Global M&A Startup Deals See Strong Start to 2025
Global M&A startup activity rose 26% in the first quarter of 2025 compared to the same period last year. A total of 550 mergers and acquisitions involving venture-backed startups were recorded, up from 435 in Q1 2024. However, the number was slightly below the 563 deals completed in the last quarter of 2024.
In the U.S., the trend was similar. There were 300 VC-backed startup deals in Q1, a 40% increase from the previous year, but nearly the same as the 295 deals from Q4 2024.
High-Profile Deals Dominate Headlines
Despite overall volume staying level with late 2024, the scale and visibility of certain deals stood out.
The biggest was Google parent Alphabet’s $32 billion planned acquisition of cloud security firm Wiz, making it the largest buyout of a private, venture-backed company to date. This followed a previous attempt last year to acquire Wiz for $23 billion.
Soon after, SoftBank announced it would acquire Ampere Computing, a chip design firm, in a $6.2 billion cash deal. These high-value transactions sparked hope for a broader wave of global M&A startup activity in 2025.
Market Conditions Slow Momentum
There was strong early optimism that a shift in the U.S. administration might lead to fewer regulatory barriers, fueling more M&A activity. However, ongoing concerns about trade tensions, economic instability, and recession risks have dampened those expectations.
Ryan Lund, co-head of U.S. technology and global software at Houlihan Lokey, said the market feels more like 2018–2019, with only modest growth expected. “Deals are still happening,” he noted, “but they’re taking longer—often six to eight months instead of three to six.”
VCs Face Exit Pressure, But M&A May Not Deliver Yet
For venture capital firms, returning capital to investors remains a priority. Still, the current global M&A startup environment isn’t making it easy.

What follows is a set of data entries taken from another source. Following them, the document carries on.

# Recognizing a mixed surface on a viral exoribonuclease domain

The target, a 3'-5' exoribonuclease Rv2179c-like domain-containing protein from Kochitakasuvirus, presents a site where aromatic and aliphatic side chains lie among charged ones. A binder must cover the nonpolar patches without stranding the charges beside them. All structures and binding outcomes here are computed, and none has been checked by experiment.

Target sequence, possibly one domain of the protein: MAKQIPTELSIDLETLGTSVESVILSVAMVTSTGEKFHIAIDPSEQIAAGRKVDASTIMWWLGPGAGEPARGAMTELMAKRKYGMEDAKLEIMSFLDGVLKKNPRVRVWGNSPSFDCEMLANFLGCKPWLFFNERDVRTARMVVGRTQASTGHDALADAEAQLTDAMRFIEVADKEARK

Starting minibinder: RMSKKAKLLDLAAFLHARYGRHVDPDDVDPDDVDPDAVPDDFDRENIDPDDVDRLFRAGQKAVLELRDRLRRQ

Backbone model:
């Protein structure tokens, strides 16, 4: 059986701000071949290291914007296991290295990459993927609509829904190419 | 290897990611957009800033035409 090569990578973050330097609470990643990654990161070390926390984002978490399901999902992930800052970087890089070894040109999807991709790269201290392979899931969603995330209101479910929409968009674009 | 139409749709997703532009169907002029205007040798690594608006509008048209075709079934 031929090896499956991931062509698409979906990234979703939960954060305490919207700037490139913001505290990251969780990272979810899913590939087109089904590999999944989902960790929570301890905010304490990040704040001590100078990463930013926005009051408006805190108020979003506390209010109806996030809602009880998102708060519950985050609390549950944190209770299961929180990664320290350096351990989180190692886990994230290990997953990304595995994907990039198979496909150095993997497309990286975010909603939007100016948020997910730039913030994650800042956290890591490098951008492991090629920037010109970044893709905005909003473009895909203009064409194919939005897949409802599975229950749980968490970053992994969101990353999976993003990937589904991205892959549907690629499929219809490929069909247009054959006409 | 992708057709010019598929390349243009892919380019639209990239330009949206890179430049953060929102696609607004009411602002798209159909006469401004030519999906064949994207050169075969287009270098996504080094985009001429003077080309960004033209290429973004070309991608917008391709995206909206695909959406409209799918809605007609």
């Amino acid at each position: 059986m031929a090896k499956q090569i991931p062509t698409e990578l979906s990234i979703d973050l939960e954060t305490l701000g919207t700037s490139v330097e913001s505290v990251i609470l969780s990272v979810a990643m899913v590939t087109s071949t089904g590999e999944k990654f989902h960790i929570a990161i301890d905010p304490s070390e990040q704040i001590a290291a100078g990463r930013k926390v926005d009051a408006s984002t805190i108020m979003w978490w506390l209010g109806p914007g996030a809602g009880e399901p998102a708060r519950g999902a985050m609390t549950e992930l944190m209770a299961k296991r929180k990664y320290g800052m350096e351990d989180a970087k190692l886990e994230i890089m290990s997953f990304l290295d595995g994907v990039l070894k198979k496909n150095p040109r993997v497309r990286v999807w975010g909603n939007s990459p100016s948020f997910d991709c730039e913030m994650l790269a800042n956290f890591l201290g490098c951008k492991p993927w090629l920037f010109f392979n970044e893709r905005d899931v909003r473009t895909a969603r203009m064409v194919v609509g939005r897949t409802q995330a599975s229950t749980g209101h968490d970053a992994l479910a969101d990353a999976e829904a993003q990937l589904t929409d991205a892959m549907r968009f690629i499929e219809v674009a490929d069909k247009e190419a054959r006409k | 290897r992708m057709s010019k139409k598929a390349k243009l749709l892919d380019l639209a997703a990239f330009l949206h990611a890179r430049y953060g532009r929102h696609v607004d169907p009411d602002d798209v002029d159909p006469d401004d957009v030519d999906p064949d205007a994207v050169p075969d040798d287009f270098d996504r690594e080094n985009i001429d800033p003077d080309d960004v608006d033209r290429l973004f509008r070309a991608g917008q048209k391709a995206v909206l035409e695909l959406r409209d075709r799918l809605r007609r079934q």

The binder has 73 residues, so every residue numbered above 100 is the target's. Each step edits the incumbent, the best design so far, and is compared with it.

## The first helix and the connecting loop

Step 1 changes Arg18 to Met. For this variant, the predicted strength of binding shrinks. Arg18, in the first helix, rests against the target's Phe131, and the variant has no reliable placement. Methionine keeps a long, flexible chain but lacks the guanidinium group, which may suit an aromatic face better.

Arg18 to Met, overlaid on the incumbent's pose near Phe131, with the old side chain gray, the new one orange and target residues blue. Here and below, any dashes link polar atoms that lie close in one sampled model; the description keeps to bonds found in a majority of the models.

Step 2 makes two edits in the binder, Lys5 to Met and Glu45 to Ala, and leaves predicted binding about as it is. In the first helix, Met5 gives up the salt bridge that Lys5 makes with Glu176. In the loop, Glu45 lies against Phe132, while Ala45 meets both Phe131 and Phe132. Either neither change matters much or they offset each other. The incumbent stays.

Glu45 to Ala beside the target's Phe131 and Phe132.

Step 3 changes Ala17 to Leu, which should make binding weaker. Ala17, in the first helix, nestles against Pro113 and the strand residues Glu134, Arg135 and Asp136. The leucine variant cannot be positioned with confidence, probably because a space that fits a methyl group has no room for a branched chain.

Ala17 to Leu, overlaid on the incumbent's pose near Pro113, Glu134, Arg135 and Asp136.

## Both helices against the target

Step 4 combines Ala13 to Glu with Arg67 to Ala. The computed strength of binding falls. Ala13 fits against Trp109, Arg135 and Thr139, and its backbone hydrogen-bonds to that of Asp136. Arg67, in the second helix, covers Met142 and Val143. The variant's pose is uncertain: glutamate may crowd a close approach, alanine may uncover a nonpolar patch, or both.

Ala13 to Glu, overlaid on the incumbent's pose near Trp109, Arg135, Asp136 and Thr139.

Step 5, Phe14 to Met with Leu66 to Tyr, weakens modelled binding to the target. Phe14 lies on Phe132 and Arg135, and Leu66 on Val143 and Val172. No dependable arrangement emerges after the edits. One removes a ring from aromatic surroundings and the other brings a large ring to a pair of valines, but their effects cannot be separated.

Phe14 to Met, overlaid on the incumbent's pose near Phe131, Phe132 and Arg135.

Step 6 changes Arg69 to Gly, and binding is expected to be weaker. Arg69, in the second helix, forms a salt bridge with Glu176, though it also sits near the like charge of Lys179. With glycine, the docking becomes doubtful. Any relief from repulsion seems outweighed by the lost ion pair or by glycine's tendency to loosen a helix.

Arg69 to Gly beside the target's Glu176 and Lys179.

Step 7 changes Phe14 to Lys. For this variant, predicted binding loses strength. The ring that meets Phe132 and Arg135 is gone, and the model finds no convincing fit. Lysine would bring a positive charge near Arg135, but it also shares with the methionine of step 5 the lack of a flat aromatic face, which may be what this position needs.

Ofer Schreiber, senior partner at YL Ventures, said larger, publicly traded companies are cautious due to market instability and shifting valuations. This hesitancy has slowed down acquisition activity, especially at the high end of the market.
Looking Ahead: Waiting for Stability
Despite early strong signals, most investors agree that the market needs more stability before M&A deal flow can accelerate.
“I’m hopeful we’ll see an increase in M&A and IPO activity,” said Umesh Padval, managing director at Thomvest Ventures. “But it will likely take a more stable market to see real growth.”
The outlook for global M&A startup activity remains cautiously optimistic — with patience being the common strategy as companies wait for better conditions.